Friday, August 8, 2014

Bittersweet Chocolate Sorbet

When I was much younger, I backpacked through Europe for a few months.  I had no itinerary and was as free as the wind. Ah, those were the days! I remember making a quick decision to go to Belgium for their renowned chocolates. My taste buds were jolted! This was the best chocolate I've ever had.  Rich and creamy and tasting so fresh. Even the cheap supermarket Belgium chocolate bars were far better than anything I tasted back in the United States. I loaded my backpack with about a dozen Belgium chocolate bars to bring back to the US.  I wanted all my friends to share in this amazing experience.  Unfortunately, I don't think any bar made it on my plane ride back. But I always consider Belgium chocolate as the best you can buy.

Recently a friend who works at the United Nations told me of his office mates returning from trips to Russia with loads of dark bittersweet chocolates.  He scoffed at Belgium chocolate and said they were too creamy and milky. I was interested and had to try some...

Coincidentally, I live by a small Russian deli and I rarely go inside this place. In New York City, there are hidden surprises in small stores nestled between blocks filled with nail salons and bodegas.  New York is like that and you never know what you will find in one of these stores. I bought a huge bar of chocolate for just $5. Now, that is a NY deal. I couldn't read the packaging as it was all in Russian, but that luscious picture of dark chocolate on the cover told me all I had to know. The chocolate flavor was quite good and it was a nice deep dark color, though not quite as sweet as other chocolates.

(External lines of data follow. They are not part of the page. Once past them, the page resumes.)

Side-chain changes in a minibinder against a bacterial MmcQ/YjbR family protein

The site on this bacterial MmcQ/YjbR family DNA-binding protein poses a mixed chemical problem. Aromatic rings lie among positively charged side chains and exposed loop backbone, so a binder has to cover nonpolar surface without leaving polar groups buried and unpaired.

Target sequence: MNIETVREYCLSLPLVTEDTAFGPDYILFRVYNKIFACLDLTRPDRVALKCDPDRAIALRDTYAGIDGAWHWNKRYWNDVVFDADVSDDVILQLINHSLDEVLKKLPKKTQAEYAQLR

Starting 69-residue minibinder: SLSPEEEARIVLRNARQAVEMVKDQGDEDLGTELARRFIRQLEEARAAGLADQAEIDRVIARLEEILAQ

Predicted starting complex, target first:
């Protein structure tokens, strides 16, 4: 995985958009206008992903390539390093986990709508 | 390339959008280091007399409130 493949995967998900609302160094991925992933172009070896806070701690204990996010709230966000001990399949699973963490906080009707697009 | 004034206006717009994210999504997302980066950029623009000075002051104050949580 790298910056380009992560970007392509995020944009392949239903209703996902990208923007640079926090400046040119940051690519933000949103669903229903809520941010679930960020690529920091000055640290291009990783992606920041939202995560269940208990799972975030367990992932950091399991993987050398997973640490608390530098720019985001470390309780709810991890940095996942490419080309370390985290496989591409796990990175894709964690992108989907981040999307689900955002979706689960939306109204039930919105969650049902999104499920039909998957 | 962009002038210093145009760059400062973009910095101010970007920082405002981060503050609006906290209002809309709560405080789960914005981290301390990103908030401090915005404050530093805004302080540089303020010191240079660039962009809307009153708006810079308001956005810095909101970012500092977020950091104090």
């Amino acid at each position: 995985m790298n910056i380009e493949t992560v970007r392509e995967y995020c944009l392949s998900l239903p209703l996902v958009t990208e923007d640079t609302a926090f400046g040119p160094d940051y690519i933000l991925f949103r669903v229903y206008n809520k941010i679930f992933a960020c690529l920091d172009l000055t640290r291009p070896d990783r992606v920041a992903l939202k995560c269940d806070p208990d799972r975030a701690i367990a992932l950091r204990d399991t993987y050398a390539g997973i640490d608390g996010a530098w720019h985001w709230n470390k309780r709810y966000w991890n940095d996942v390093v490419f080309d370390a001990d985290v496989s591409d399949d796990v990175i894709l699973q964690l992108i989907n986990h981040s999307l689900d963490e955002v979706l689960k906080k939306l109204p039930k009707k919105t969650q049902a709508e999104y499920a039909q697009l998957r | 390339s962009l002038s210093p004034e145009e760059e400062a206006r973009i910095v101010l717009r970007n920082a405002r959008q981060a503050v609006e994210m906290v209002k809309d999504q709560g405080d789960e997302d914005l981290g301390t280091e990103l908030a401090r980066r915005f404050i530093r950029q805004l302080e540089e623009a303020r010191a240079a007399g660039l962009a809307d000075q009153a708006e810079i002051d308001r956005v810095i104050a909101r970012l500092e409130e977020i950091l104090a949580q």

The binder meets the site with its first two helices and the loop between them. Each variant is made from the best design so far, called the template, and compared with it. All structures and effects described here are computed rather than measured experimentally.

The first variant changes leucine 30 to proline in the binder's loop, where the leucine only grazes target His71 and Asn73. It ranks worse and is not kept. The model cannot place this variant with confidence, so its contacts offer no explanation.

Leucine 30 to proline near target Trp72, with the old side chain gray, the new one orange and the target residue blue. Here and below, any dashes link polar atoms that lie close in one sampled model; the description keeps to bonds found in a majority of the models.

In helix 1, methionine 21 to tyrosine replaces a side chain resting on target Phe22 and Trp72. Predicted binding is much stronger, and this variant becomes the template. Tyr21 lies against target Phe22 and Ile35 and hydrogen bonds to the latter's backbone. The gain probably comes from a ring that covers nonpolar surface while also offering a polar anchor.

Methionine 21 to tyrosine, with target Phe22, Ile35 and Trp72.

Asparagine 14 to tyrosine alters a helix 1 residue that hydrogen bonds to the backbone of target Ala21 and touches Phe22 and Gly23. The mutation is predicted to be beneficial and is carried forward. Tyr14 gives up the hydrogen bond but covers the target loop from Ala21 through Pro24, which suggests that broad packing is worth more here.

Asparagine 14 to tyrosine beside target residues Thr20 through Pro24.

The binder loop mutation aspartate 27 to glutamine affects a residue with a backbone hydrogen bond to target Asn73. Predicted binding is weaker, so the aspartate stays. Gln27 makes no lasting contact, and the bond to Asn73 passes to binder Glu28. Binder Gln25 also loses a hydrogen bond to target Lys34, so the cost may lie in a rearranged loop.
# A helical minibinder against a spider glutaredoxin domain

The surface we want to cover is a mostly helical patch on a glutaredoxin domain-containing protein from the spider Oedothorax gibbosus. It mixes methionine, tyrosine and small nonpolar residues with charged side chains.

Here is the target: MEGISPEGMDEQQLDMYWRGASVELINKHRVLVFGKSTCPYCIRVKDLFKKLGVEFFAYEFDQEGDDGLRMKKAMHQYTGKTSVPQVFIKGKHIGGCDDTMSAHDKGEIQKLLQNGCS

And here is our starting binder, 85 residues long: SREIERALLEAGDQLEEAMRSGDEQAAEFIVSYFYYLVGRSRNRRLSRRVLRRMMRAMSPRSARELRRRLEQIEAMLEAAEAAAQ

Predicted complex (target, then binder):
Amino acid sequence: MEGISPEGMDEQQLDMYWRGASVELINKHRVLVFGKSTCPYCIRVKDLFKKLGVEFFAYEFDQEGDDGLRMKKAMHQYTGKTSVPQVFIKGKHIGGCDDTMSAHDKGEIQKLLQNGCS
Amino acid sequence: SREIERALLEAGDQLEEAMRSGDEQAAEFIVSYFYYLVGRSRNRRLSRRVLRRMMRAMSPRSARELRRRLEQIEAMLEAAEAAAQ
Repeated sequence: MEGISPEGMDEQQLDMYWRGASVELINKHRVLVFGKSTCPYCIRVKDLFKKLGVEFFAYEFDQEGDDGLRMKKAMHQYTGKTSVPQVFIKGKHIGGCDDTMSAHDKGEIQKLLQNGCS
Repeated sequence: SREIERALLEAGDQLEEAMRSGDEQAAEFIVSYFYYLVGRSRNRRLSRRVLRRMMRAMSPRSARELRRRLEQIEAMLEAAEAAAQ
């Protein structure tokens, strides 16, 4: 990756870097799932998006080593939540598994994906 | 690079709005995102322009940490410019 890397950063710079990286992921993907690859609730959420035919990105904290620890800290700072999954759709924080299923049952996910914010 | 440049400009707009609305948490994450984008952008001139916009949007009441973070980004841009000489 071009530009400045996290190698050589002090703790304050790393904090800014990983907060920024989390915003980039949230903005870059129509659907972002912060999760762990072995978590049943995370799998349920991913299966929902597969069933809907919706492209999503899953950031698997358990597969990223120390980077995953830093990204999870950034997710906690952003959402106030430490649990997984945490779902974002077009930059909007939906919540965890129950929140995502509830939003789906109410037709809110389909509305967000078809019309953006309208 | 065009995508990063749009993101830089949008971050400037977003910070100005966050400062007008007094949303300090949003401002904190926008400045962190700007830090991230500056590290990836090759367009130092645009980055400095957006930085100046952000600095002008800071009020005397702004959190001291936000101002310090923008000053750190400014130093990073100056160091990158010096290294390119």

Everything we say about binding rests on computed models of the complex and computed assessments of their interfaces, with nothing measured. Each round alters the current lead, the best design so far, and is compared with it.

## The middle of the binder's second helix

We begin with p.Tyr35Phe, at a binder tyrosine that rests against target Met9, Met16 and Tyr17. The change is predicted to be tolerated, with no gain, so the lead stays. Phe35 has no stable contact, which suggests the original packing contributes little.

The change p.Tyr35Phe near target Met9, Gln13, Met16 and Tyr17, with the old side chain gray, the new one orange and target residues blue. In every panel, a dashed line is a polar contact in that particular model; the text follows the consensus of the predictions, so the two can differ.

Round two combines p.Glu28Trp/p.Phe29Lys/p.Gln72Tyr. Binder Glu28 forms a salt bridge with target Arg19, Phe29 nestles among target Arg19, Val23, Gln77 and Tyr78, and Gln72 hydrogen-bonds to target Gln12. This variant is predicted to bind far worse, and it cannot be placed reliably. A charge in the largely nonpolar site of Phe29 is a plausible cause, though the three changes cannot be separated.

The cocoa content was a nice high 72%. Not bad at all.  They say the higher cocoa content has more antioxidants.

I couldn't eat the whole bar so I thought making a bittersweet chocolate sorbet. Here are some of the few ingredients for the sorbet. Try shopping for high quality cocoa such as Ghirardelli.

Here is the sorbet after churning in an ice cream maker.  Notice how it starts to form big chunks of sorbet.  If the sorbet is still runny after churning for the recommended amount of time (for me it is about 25 minutes), you may need to either chill the mixture more or freeze the ice cream bucket for a longer period of time.

Enjoy in bowls or in cones!  We had it both ways at my house last night.

Bittersweet Chocolate Sorbet
(Adapted from David Lebovitz's Perfect Scoop)
2 1/4 cup water
1 cup sugar
3/4 cup unsweetened Dutch process cocoa powder
Pinch of Salt
4 ounces bittersweet chocolate (72% cocoa, preferably)
1/2 teaspoon vanilla extract

1. Place the bittersweet chocolate into a food processor and chop fine.

2. In a large saucepan, combine the 1-1/2 cup water, sugar, cocoa and salt.  Bring to a boil and whisk frequently.  Continue boiling for 45 seconds and continue whisking.

3.  Remove from the heat and add chocolate until it is melted. Stir in the vanilla extract and remaining 3/4 cup of water.  

4. Transfer to a blender and blend for 15 seconds.  I use the "liquefy" setting on my blender.  This adds a bit of air into the mixture and makes the sorbet extra creamy.

5.  Chill mixture thoroughly. Transfer to the ice cream maker and whisk the mixture while pouring into the machine. Freeze according the ice cream maker's instructions.